Why might you buy Smith & Wesson Holding Corp?
Guns have been popular in America for generations. You might think that revived interest in gun control following some of the mass shootings in recent years is hurting business for Smith & Wesson and Sturm, Ruger, and Company, the only two U.S.-based gun makers, but you'd be wrong. Indeed, between 2003 and 2013, Smith & Wesson's sales soared more than tenfold. Part of the reason for this is that some folks are stocking up in anticipation of tighter regulations, though some see this slowing down now, and management has ratcheted down expectations for 2015.
Indeed, in its last reported quarter, revenue dropped 23% year over year, while earnings per share plunged 35%. Rifle sales were especially weak.

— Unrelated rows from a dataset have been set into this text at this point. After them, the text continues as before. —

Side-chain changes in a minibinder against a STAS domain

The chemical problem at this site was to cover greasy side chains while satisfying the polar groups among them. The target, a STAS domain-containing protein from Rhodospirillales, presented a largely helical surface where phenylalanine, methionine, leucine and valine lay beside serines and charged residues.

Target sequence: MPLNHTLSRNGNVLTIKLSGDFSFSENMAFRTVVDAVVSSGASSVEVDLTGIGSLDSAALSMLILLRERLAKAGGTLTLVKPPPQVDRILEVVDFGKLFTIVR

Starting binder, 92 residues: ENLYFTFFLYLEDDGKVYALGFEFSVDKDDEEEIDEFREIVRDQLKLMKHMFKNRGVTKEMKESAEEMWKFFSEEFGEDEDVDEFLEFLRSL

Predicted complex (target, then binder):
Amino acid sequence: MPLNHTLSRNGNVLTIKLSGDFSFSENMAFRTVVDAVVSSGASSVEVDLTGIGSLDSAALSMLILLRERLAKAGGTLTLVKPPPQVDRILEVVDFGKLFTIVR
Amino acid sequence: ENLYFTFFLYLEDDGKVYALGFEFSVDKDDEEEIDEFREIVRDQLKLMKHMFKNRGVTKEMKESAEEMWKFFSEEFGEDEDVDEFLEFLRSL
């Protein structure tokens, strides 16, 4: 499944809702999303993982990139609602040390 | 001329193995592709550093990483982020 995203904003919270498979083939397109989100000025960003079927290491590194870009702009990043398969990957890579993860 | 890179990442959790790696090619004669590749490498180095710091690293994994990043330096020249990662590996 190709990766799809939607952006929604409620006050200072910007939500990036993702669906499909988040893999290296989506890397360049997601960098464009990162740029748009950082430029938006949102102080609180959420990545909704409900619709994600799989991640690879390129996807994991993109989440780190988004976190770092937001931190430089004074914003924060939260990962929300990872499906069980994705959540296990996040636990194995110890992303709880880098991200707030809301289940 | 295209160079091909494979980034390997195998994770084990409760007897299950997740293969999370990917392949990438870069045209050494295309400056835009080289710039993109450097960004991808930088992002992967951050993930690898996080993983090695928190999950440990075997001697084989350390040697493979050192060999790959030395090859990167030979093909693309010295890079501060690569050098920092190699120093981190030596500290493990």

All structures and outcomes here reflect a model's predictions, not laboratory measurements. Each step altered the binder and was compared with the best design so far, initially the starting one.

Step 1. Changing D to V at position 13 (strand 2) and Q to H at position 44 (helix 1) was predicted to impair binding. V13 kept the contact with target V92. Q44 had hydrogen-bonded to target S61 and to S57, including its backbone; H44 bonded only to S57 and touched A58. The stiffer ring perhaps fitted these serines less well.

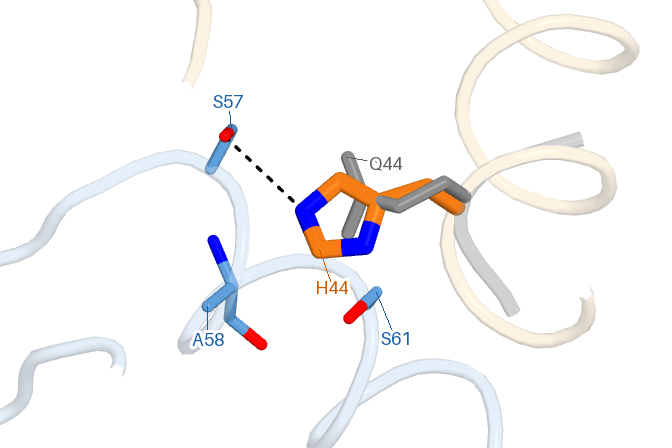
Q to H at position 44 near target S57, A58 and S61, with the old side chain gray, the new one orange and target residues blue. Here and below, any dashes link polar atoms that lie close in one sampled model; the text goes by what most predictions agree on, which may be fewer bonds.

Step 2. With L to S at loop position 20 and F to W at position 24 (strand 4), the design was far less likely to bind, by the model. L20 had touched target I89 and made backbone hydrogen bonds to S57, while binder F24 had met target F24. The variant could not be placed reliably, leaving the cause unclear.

Still, profit margins, both gross and net, have been rising over the past decade, and recently topped 40% and 13%, respectively. Management has said that the company has been taking market share from its rivals, too.
Smith & Wesson's stock valuation is another appealing factor, as its P/E ratio has recently been near 8, and its forward-looking P/E near 11. (The higher future P/E may seem like a concern, as it reflects lower expected earnings in the coming year, but that's partly due to high inventory, which isn't a lasting condition.) Its price-to-sales ratio is 1.0, a bit higher than its five-year average of 0.9, but in the same ballpark.
Why might you steer clear of Smith & Wesson Holding Corp?
So why might you avoid Smith & Wesson as an investment, values and views on weaponry and violence aside? Well, there is a greater risk of tightened regulations on the industry these days. Smart guns are another new concern. They restrict who can shoot them, as they're wirelessly connected to a watch. They're expensive, though, and not a perfect solution. And Smith & Wesson isn't necessarily doomed if they take hold, as it can make them, too. (Though, interestingly, the company lost business more than a decade ago, when it tried to work with industry reformers.)
Still, the industry is in a bit of flux these days, as various states enact gun-control legislation and various gun-makers respond, often by moving geographically to friendlier regions. The company anticipates poor performance in 2015, and free cash flow has fallen since 2013.
The stock also offers no dividend, which might be a deal-breaker for some. Dividends are often present when a company is big and generating reliable cash beyond what is needed to fuel or maintain growth. Smith & Wesson is using its cash for other purposes, such as reinvesting in its business and buying back some shares -- a smart move when shares are undervalued.
Finally, steer clear of Smith & Wesson if you can't stomach volatility. In 2014, the stock surged some 30% and then plunged. Overall, it's down about 6% over the past year -- and has averaged annual gains of 21% over the past decade.
For those who can handle volatility, though, and who aren't troubled by a sin stock, Smith & Wesson is worth a closer look. Its low price offers a margin of safety for patient investors. Its future is far from certain, though, in a nation where there is mounting popular support for gun control, so risk-averse investors might want to look elsewhere.